Saved data entries
———

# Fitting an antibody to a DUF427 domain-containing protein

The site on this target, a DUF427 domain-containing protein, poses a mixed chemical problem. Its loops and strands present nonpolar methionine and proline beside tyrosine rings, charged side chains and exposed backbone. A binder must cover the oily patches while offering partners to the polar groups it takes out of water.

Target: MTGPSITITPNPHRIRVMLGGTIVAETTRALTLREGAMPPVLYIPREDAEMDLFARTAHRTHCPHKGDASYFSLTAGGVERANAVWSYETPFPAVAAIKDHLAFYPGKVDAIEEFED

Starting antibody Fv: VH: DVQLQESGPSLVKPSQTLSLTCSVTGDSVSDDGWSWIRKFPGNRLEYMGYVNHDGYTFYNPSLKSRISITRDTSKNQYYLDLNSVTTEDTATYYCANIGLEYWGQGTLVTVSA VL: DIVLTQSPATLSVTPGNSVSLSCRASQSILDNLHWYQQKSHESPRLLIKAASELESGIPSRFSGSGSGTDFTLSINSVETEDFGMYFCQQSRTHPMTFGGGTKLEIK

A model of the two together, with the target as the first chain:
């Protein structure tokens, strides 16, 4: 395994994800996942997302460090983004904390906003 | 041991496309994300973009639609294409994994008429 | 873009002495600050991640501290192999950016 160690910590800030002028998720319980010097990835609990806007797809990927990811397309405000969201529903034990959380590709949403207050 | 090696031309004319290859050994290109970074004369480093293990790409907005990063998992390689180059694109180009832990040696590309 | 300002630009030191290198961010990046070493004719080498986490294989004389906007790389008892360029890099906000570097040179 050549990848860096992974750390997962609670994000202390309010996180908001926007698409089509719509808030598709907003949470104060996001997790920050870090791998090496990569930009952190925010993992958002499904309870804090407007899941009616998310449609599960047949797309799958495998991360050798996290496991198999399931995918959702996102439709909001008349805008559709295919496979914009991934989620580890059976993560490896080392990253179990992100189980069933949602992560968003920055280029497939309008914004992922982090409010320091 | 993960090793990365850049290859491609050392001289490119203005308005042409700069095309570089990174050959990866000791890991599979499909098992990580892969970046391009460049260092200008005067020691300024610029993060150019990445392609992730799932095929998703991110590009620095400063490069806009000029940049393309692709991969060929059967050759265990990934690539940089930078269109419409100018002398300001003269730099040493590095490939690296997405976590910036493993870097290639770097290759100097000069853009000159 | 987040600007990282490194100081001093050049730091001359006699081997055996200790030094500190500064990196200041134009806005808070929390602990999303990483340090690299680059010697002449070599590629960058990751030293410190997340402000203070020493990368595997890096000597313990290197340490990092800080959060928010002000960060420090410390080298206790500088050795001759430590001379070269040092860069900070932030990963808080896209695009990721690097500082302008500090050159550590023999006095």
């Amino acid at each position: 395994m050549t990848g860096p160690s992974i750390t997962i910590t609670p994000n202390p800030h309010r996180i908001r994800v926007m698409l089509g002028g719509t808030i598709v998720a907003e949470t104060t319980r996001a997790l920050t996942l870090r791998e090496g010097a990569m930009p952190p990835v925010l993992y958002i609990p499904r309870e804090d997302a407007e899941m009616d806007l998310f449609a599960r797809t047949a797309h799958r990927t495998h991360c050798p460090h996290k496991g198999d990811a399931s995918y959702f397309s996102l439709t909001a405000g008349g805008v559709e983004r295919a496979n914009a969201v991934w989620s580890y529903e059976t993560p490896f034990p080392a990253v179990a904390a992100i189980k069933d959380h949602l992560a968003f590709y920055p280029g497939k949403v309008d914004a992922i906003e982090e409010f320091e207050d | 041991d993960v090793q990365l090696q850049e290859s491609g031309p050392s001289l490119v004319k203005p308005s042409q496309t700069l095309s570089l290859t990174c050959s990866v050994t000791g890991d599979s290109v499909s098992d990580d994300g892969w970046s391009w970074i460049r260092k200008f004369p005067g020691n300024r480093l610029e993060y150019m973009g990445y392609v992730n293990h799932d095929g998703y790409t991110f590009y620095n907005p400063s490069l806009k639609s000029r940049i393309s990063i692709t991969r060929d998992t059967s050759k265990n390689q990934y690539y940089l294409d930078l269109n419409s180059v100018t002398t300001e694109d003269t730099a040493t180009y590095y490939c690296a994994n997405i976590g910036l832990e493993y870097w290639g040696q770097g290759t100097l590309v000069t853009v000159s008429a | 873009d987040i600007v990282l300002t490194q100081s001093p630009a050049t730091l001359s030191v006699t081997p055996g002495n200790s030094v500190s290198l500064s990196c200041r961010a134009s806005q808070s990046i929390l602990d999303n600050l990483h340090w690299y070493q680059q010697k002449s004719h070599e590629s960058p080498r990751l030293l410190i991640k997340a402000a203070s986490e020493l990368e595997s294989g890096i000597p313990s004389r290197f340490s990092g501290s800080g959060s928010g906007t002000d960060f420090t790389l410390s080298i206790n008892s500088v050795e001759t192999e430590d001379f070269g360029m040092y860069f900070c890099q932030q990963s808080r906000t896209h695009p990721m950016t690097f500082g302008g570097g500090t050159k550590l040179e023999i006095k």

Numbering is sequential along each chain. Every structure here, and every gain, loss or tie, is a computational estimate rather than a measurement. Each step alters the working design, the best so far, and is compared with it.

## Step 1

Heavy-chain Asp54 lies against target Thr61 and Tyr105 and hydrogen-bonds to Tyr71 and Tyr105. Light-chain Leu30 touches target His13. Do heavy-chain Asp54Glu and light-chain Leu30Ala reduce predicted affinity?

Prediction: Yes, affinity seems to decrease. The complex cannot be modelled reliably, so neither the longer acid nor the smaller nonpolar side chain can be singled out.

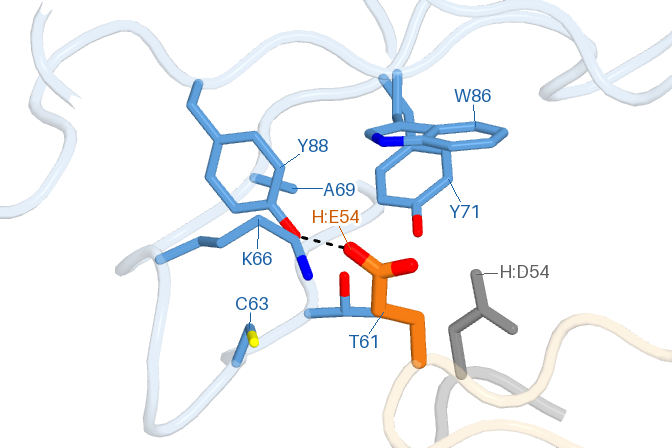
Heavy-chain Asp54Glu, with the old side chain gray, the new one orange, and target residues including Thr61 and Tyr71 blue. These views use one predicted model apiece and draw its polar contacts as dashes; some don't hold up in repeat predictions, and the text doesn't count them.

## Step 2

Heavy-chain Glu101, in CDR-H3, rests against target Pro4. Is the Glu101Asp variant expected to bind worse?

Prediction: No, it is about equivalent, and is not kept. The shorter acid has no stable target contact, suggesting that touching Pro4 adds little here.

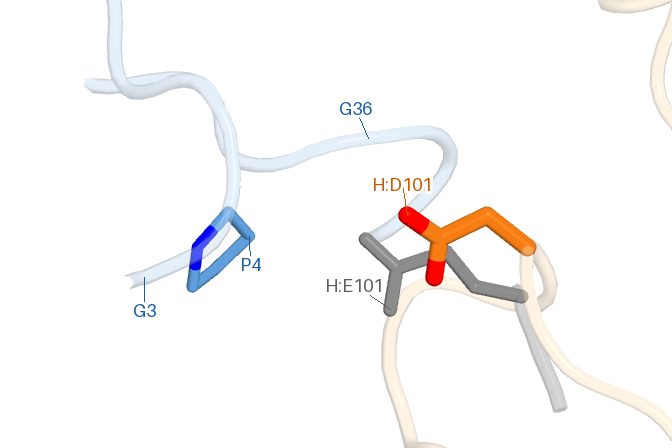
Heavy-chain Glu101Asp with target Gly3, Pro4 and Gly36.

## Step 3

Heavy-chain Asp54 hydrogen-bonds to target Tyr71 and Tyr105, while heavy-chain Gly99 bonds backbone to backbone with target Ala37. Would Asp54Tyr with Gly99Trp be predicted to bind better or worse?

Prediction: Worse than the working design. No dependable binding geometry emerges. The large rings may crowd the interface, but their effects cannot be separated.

———

◆ Task objective
Every line of the records containing the word "antibody" must appear in the answer.

◆ Reply to the exercise
# Fitting an antibody to a DUF427 domain-containing protein
Starting antibody Fv: VH: DVQLQESGPSLVKPSQTLSLTCSVTGDSVSDDGWSWIRKFPGNRLEYMGYVNHDGYTFYNPSLKSRISITRDTSKNQYYLDLNSVTTEDTATYYCANIGLEYWGQGTLVTVSA VL: DIVLTQSPATLSVTPGNSVSLSCRASQSILDNLHWYQQKSHESPRLLIKAASELESGIPSRFSGSGSGTDFTLSINSVETEDFGMYFCQQSRTHPMTFGGGTKLEIK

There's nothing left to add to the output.